La Bulgarie est devenue le 21e membre de la zone euro, rejoignant l'union monétaire après un parcours marqué par l'instabilité politique et une opinion publique divisée. Cette décision, qui voit le remplacement du lev bulgare par l'euro, positionne la Bulgarie aux côtés des autres membres de la zone euro, bien que le pays soit le plus pauvre de l'Union européenne, selon Reuters.
La transition a été une source de discorde en Bulgarie, divisant la population de 6,5 millions d'habitants. Les sondages d'opinion indiquent une division presque égale entre ceux qui accueillent favorablement l'euro et ceux qui nourrissent des réserves. Pour les Bulgares plus jeunes, urbains et entrepreneurs, l'adoption de l'euro est considérée comme une étape positive, intégrant davantage la nation dans le courant dominant européen, après son adhésion à l'OTAN, à l'UE et à la zone Schengen.
Cependant, les segments plus âgés, ruraux et plus conservateurs de la population expriment la peur et le ressentiment face à ce changement. Le lev, qui signifie lion, est la monnaie nationale depuis 1881. Depuis 1997, le lev est arrimé à d'autres devises européennes, initialement le deutsche mark, puis l'euro.

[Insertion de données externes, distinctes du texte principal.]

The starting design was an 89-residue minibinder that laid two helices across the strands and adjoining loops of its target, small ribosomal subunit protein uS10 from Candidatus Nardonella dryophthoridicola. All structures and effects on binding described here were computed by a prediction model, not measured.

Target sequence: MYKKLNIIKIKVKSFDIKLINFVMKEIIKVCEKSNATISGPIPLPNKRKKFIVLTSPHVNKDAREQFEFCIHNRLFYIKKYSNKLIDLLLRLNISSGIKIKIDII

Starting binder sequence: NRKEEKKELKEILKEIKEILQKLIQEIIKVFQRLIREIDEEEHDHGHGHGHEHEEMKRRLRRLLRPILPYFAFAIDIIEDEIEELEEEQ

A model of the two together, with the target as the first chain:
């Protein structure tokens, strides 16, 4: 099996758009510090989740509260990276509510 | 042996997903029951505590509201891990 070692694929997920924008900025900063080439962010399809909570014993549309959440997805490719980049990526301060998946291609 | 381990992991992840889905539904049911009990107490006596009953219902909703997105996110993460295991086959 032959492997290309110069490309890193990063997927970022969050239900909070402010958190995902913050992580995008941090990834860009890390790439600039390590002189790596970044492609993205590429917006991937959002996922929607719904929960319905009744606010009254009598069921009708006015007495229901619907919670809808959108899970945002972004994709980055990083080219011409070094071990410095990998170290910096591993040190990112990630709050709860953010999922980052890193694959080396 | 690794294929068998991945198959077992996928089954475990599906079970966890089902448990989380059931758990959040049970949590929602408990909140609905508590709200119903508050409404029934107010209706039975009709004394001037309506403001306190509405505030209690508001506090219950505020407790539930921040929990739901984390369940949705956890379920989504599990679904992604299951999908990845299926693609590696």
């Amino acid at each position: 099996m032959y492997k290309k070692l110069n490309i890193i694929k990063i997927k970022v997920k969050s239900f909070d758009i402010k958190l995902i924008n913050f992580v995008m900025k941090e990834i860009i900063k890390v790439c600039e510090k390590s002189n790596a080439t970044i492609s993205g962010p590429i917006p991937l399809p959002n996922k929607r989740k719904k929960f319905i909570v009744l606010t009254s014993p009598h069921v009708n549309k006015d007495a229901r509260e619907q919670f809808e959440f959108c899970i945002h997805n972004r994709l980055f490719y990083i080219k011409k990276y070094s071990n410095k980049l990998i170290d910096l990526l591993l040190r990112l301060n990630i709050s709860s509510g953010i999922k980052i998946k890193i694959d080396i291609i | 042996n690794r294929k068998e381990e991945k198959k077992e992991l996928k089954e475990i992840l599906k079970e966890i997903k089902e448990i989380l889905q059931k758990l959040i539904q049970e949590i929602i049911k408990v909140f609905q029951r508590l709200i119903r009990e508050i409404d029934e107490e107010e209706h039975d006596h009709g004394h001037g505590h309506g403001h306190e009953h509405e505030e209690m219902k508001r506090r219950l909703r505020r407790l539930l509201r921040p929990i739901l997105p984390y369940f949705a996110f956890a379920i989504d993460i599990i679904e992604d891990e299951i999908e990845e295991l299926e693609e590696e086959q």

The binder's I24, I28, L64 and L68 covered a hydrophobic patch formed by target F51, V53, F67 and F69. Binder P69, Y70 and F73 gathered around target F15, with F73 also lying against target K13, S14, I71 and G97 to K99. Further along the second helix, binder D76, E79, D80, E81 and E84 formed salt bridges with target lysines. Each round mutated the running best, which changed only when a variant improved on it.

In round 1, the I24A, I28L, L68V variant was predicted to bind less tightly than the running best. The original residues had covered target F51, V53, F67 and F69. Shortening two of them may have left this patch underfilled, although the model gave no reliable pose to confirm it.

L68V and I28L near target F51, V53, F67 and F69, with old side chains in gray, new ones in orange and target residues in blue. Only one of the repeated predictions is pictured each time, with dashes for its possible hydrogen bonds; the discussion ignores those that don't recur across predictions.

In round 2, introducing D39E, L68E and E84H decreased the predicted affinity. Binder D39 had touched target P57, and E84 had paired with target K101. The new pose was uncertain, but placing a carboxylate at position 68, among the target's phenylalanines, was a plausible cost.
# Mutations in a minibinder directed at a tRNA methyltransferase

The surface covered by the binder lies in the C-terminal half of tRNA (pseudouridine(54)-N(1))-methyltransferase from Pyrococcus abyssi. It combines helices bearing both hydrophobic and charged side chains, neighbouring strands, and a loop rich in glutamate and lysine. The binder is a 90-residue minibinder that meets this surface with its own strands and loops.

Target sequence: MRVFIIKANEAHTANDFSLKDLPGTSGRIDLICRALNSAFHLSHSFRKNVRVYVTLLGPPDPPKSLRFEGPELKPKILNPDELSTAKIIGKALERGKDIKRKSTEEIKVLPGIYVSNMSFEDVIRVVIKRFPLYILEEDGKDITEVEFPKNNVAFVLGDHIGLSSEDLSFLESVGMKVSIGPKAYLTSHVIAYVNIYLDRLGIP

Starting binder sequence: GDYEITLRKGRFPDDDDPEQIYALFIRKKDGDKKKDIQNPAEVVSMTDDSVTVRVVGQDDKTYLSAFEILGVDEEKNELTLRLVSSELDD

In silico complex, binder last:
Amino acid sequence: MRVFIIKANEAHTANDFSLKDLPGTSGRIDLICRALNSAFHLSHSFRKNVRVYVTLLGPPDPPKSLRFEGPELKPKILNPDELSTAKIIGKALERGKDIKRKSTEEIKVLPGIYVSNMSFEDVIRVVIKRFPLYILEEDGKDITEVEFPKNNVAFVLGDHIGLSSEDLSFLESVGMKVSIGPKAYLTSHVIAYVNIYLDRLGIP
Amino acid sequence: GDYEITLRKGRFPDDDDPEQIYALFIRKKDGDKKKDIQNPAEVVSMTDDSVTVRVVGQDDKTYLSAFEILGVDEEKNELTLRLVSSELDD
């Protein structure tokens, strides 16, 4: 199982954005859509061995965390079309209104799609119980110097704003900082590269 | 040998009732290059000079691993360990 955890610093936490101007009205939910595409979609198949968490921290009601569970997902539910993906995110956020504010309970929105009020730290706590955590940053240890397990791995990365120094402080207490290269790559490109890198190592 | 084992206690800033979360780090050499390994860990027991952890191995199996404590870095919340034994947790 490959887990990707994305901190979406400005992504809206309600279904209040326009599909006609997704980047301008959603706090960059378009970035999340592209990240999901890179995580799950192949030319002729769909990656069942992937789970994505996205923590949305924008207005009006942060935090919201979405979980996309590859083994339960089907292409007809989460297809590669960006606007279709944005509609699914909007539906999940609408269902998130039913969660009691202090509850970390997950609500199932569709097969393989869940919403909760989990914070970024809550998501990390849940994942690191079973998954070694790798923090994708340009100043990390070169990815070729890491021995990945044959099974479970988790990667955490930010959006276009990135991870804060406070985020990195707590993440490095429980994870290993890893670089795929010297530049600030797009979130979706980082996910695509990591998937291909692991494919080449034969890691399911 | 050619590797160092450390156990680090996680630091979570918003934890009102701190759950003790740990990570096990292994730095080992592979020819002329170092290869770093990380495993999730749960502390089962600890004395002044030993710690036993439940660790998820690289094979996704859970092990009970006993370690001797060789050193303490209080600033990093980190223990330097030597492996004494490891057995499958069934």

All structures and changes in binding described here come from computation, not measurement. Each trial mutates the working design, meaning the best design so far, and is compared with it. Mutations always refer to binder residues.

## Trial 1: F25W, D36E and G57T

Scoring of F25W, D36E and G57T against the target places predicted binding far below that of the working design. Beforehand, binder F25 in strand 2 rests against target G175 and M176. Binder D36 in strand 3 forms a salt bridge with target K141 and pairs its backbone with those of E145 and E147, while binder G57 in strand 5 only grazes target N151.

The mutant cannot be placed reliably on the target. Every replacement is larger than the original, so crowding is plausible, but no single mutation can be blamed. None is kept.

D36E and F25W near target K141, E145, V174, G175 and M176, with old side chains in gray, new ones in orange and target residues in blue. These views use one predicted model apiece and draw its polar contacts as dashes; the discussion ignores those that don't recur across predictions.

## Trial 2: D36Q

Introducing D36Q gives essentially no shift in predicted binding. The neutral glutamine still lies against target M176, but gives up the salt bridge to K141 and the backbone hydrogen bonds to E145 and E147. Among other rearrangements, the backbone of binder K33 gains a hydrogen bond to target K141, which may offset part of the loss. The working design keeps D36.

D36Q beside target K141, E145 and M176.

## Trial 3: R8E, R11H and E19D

Les troubles politiques ont encore compliqué la transition. Le gouvernement de coalition du Premier ministre Rosen Zhelyazkov a été confronté à un vote de confiance le 11 décembre.
Les magasins bulgares affichent les prix en lev et en euros depuis août en préparation du passage à la nouvelle monnaie. L'adoption de l'euro représente une étape majeure pour la Bulgarie, mais la voie à suivre nécessite de tenir compte des préoccupations d'une population divisée et de maintenir la stabilité politique.